We should consider pragmatic arguments, too. The hon. and learned Member for Medway asked some important questions that were not resolved by the Solicitor-General. The points that he made about public interest immunity were quite correct, and there is no sensible answer to his anxieties. If he will forgive me, I will develop his argument. At the moment, in a trial by judge and jury, the judge judges the law and the jury judges the facts. In long cases, when points of admissibility arise, submissions are made to the trial judge on previous convictions, hearsay evidence, alleged confessions and so on. The judges makes a ruling on the admissibility of those issues. If he decides in favour of the defendant, the jury will never know of the previous convictions, the alleged confessions or the hearsay evidence. Once a judge sits alone, he is called on first to make that ruling. If it is adverse for the defendant, the information is taken into account. If he makes a ruling, which he may be driven to, favourable to the defendant, he still knows the previous convictions. He still knows the hearsay evidence.

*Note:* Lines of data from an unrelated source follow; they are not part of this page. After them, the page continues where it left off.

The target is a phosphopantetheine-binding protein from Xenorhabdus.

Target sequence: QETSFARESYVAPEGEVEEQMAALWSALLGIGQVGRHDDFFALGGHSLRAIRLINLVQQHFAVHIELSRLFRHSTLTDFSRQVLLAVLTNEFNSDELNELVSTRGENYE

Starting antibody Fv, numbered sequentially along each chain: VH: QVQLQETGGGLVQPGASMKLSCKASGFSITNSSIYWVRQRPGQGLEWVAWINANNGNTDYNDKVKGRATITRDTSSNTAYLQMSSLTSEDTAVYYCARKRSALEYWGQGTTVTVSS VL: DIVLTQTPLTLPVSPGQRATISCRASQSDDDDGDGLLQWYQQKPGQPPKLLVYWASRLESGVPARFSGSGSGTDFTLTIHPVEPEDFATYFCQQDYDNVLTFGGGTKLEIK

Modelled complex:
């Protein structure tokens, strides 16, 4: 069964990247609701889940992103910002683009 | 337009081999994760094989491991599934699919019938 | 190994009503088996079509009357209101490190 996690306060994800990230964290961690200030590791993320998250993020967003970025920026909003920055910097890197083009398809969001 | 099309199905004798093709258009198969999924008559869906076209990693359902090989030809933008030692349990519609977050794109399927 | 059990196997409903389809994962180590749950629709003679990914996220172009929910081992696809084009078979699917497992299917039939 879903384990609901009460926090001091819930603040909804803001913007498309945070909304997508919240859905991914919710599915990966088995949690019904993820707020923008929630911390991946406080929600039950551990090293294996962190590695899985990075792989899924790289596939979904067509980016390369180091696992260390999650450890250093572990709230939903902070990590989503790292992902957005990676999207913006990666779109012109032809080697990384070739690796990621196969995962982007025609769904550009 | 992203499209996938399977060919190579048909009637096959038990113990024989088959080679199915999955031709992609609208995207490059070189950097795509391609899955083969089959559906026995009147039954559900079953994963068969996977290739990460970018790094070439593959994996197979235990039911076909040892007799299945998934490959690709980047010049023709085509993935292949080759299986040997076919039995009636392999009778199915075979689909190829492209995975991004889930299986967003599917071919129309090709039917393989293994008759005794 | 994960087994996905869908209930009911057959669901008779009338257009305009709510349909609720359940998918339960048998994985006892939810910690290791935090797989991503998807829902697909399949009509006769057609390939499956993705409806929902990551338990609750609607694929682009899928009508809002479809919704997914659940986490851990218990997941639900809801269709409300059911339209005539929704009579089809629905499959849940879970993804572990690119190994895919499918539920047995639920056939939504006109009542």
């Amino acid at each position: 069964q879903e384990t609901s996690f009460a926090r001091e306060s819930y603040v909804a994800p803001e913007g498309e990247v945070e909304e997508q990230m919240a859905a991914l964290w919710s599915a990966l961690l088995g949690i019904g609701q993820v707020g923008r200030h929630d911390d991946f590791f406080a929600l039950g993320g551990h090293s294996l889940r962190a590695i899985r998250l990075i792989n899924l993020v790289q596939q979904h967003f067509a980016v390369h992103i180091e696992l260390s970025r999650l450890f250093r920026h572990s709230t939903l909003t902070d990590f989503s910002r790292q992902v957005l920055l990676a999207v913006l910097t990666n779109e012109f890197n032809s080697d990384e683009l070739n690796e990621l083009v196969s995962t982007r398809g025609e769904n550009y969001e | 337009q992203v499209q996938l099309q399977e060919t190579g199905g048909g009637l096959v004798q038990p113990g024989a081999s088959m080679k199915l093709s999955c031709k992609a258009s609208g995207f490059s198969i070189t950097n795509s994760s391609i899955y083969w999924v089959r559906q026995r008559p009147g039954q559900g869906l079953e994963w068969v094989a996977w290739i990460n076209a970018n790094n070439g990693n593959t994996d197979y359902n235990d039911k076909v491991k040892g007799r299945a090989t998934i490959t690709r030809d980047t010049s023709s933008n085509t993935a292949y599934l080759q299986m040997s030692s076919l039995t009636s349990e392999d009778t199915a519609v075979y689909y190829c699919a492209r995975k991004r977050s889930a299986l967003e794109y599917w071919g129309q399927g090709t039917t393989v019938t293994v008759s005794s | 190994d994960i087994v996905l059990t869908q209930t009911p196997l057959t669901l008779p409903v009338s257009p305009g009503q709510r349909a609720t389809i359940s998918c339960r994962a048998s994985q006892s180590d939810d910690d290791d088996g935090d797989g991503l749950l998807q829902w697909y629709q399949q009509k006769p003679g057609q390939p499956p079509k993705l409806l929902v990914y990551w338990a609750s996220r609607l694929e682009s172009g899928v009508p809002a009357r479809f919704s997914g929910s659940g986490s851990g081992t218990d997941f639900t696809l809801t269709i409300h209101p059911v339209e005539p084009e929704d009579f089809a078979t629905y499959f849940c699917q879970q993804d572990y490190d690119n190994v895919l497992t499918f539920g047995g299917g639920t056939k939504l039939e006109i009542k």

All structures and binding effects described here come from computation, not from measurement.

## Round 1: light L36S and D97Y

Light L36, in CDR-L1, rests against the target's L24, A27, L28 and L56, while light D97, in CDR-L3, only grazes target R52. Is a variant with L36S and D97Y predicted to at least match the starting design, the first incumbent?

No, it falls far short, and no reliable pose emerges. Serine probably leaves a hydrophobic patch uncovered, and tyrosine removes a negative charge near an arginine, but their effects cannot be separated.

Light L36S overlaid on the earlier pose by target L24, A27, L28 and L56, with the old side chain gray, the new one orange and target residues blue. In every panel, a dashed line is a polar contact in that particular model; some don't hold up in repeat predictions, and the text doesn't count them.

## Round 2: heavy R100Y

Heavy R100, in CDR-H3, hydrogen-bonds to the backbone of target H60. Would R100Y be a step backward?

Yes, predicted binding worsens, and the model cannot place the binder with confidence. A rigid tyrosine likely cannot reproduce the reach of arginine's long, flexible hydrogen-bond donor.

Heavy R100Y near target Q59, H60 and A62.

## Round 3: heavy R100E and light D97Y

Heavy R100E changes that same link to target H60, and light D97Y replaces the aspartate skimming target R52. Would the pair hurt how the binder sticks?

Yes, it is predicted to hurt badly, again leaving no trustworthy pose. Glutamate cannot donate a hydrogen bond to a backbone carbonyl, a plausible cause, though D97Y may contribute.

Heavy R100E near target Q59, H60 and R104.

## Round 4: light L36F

He still knows the alleged admissions. The trial judge will say, of course, "It will be put out of my mind", but how reassuring is that in any real sense to a defendant facing a serious charge?

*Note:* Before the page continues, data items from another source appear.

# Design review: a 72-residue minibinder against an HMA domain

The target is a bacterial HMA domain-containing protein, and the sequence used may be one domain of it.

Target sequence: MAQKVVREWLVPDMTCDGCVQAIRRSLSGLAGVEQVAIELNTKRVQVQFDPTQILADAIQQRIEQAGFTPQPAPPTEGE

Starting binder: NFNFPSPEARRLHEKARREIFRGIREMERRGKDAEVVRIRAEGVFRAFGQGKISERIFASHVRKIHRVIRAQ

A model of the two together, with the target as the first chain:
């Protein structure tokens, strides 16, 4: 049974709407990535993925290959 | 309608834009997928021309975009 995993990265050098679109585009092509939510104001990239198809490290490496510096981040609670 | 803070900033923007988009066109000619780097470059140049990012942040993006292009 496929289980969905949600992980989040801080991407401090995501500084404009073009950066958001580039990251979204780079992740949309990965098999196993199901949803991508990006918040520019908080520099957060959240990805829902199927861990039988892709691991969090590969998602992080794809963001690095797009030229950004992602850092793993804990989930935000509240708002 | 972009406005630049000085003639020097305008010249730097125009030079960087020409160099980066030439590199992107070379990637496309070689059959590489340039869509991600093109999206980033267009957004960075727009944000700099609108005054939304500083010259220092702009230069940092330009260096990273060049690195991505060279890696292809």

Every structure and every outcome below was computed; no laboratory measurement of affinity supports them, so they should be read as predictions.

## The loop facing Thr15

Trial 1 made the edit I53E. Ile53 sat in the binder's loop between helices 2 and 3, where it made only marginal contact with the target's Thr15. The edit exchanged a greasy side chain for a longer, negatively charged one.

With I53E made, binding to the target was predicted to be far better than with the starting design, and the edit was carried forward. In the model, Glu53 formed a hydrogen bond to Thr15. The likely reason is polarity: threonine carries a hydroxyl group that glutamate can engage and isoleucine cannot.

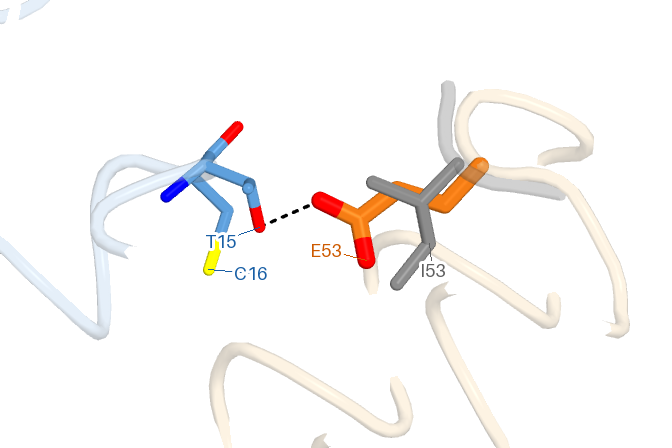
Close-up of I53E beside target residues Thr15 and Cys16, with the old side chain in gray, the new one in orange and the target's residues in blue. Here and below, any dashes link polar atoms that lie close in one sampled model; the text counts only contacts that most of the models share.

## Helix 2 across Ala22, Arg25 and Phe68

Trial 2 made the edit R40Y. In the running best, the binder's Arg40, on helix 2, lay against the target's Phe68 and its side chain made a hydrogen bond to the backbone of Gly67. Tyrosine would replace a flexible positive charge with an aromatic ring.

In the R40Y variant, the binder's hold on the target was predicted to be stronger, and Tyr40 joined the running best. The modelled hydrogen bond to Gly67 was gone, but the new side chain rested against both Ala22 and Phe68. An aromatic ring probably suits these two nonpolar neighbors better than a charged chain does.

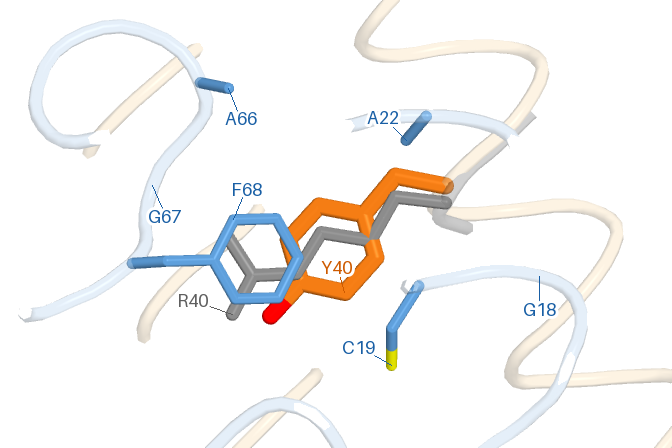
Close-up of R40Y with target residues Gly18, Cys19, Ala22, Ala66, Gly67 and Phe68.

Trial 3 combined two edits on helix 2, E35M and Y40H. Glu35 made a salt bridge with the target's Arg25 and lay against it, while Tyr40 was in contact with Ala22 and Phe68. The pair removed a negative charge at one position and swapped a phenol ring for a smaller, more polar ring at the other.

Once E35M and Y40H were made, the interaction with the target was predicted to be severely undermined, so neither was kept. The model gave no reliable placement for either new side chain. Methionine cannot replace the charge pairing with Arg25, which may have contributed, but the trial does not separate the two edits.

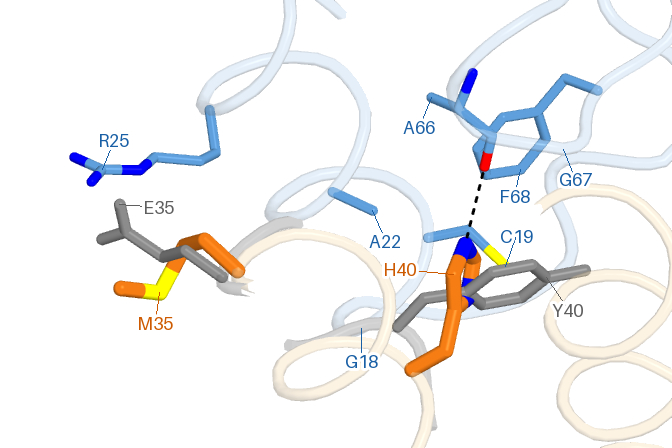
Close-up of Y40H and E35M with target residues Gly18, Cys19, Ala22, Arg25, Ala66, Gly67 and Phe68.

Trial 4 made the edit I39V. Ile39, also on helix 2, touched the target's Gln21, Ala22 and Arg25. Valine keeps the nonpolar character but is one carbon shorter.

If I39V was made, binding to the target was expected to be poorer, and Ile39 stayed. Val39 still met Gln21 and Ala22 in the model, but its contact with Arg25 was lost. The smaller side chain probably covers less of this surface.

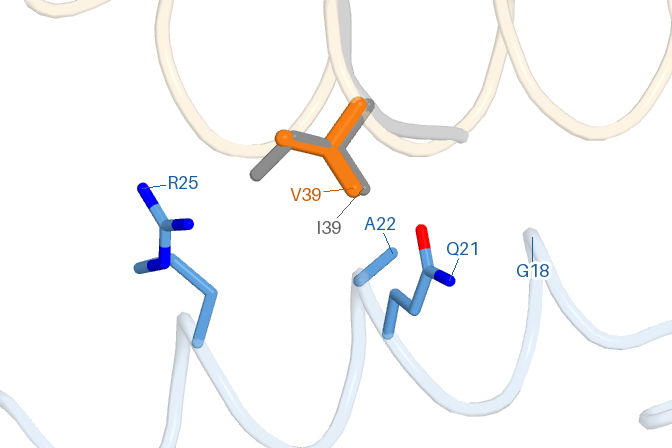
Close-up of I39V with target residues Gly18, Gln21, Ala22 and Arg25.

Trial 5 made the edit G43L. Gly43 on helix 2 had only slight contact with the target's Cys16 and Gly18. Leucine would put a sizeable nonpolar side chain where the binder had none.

I know full well that that situation arises in tribunals. My hon. Friend Mr. Malins sits as a deputy district judge and he has to come to exactly such a decision. He will forgive me if I say that the cases in which he presides do not attract very long prison sentences. It is a problem, it has always been a problem, but it is mitigated partly because the sentences are not so long, with a right of appeal to the Crown court, and partly because in many cases there is more than one judge sitting on the tribunal—for example, lay justices. It is an inherent problem. Whether or not it infringes the European convention, now incorporated into domestic law, is a matter for another discussion, but it goes to the quality of the justice that will be administered.

I shall make one final point and then my conclusion. Case management powers were again touched upon by the hon. and learned Member for Medway and referred to by his hon. Friend—if that is not an inappropriate word in the circumstances—the hon. Member for Wirral, West. There has been a huge change in recent years in the judicial powers of the court to regulate what can be done in trials. It is now much easier for the judge, especially when working in association with a co-operative prosecution, to ensure that indictments are not too long, that counts are carefully focused, and that the evidence is confined to that which is truly relevant. These considerations and the case management powers will help over time to deliver the objectives that many on the Government Benches seek to advance in support of the Bill.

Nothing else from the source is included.